Bill Jonson, who represented the Clearwater Neighborhoods Coalition at the June 25 CDB hearing, said “It would be good, as suggested by CDB members, to have more information easily accessible to the public on the details of how the meeting process works.”
Jonson believes, however, that the city can do its part to provide legal experts who can guide opposition to such projects.
“The process (and board members) assume that there are legal experts that are available for members of the public to utilize when they question a project before the board,” he said. “The process to find those people needs to be visible to the public. In the … Edgewater case I know that there was difficulty finding an attorney/planner familiar with the Clearwater Code.”
Boutzoukas — keeping in mind the upcoming appeal hearing — said the board should do more to educate residents about CDB proceedings.
Defining party status
“At the end of the day, the consensus is, let’s get some materials together that aren’t crossing the line of giving legal advice, but kind of explain the process,” he said. “Party status means you get these rights. The materials will explain what cross-examination means, that you are able to inquire about what has already been testified to or get clarification. If you don’t understand what that means, get an attorney.”
Other board members suggested posting the instructions online, or linking the educational material to online notices of upcoming CDB hearings.
“We can ask people if they have read the procedures and materials, that way we know they were given an opportunity to look at it even it if’s just before the meeting begins,” the chairman said.
That’s not to say Planning Department staff isn’t available to answer questions from citizens.
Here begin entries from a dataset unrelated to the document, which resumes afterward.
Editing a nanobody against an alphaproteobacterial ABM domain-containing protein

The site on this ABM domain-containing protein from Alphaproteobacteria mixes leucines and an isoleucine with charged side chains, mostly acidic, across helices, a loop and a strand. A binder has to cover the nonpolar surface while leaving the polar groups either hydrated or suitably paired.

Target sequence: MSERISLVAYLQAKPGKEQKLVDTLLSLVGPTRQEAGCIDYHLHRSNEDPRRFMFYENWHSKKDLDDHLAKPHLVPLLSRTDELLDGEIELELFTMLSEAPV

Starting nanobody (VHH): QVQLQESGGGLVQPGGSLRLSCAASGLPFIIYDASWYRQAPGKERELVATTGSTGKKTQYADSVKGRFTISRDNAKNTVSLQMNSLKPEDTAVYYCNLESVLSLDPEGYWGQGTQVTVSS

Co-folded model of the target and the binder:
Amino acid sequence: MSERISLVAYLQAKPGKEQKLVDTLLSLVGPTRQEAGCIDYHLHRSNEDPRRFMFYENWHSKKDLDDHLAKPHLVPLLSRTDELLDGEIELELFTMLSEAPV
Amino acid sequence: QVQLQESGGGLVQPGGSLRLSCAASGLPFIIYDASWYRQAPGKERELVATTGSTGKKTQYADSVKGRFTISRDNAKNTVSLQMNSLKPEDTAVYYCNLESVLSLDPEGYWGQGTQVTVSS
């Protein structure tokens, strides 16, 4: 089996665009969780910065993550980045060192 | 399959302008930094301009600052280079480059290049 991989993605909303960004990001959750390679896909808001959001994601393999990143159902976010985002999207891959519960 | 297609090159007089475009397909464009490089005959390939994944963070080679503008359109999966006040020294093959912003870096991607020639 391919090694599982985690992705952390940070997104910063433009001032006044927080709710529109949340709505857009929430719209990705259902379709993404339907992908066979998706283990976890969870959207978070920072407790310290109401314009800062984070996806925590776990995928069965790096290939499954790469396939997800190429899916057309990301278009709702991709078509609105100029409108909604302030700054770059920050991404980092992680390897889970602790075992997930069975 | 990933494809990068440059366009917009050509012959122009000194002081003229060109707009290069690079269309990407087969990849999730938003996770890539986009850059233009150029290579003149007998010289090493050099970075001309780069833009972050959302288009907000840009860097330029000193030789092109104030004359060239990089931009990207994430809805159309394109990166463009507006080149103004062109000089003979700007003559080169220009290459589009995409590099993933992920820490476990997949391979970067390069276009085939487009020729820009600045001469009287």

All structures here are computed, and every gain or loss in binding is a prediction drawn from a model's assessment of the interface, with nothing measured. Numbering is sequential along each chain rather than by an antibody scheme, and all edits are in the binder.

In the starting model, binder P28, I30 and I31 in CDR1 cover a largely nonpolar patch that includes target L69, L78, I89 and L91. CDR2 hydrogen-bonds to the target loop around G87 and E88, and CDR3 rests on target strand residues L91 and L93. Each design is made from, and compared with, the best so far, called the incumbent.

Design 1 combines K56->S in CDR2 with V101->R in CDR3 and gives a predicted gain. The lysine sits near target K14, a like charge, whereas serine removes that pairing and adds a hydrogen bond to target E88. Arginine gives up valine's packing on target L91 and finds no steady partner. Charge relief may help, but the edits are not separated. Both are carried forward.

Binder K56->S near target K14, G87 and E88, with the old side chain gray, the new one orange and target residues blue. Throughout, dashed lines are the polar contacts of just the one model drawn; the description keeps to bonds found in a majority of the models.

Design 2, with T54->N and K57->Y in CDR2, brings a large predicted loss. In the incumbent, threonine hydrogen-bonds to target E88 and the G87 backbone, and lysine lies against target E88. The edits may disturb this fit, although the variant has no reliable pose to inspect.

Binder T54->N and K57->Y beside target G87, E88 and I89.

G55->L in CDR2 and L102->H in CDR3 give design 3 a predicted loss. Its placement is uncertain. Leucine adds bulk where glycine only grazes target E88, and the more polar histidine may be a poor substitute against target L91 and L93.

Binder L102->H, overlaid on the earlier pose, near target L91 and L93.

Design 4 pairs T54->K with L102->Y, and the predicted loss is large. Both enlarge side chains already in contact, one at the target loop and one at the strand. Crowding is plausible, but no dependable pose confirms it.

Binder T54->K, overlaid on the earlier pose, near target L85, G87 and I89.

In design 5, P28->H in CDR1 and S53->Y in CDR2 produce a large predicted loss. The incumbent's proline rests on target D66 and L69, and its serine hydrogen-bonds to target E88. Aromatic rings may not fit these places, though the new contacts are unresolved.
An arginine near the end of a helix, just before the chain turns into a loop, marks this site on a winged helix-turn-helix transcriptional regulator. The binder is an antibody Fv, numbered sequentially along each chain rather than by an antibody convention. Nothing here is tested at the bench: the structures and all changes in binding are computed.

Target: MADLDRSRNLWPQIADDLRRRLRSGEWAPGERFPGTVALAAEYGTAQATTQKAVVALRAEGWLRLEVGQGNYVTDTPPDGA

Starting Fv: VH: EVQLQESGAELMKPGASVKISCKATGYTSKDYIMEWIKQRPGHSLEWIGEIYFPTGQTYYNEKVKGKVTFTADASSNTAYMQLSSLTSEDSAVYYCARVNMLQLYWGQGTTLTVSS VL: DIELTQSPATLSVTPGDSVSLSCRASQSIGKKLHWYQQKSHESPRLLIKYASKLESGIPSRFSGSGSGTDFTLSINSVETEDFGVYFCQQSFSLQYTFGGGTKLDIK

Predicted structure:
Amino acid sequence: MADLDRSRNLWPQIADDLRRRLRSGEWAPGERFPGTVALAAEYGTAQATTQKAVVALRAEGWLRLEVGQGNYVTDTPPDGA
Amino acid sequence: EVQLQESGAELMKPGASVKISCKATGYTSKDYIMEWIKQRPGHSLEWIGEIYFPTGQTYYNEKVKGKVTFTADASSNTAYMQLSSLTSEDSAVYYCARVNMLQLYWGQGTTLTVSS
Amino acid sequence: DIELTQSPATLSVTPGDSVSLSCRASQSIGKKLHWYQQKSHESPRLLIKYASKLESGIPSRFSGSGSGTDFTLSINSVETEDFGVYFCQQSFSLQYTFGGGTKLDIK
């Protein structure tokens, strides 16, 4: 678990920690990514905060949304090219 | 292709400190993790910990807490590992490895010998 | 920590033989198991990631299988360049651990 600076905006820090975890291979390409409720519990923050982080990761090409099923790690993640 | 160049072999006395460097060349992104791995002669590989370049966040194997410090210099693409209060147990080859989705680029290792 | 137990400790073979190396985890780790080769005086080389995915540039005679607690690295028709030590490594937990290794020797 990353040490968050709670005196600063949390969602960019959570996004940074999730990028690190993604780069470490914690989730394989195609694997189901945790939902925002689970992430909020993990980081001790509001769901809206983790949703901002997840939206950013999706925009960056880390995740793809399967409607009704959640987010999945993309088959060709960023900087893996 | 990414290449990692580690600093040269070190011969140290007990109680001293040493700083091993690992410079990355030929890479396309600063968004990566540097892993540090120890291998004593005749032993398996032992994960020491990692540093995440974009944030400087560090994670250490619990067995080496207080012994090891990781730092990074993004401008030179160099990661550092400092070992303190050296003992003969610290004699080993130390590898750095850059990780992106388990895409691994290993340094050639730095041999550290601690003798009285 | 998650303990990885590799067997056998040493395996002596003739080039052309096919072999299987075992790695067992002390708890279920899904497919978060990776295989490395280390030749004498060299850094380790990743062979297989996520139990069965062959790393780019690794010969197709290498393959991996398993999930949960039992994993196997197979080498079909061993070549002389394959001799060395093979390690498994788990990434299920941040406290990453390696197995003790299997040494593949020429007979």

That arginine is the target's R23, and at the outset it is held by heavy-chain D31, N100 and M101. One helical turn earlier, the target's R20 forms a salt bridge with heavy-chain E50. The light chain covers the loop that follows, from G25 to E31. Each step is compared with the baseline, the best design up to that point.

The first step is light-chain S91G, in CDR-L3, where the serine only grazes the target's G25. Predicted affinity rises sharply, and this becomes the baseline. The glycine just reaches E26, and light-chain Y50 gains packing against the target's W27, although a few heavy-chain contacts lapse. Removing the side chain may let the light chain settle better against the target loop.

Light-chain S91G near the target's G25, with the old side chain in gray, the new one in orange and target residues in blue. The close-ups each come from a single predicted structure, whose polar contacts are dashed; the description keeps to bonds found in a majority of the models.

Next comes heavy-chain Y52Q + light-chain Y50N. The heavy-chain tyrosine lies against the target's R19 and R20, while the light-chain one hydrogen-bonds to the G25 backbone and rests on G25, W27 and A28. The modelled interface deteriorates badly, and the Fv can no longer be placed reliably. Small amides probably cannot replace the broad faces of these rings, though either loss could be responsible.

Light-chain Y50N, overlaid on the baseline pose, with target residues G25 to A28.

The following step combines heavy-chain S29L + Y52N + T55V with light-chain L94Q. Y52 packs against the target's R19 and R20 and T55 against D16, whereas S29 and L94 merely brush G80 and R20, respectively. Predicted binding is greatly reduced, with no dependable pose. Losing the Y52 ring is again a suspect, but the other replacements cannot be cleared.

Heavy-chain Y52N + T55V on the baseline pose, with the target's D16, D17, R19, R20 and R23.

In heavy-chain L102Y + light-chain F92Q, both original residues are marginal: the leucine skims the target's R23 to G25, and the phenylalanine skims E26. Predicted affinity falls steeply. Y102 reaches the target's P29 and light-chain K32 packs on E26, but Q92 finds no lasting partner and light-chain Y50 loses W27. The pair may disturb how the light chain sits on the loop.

Clayton told Boutzoukas that she and other planning staff members had called Edgewater residents and alerted them when the date of the initial Edgewater hearing changed.
Assistant City Manager Micah Maxwell said the Planning Department is willing to help citizens with the process.
“Our staff will take time to explain the development review process to residents, as well as talking through their concerns so that they can try and work through issues with the developer,” Maxwell said. “Oftentimes that will include speaking to them about code sections related to the topic and explaining how they are applied. Our code does spell out the procedures themselves for development review along with some flow charts that identify the process under the appropriate type of development review.”
Clearwater City Attorney Pam Akin or another city official would have to review any material before it would be published or distributed to citizens, the CDB attorney said.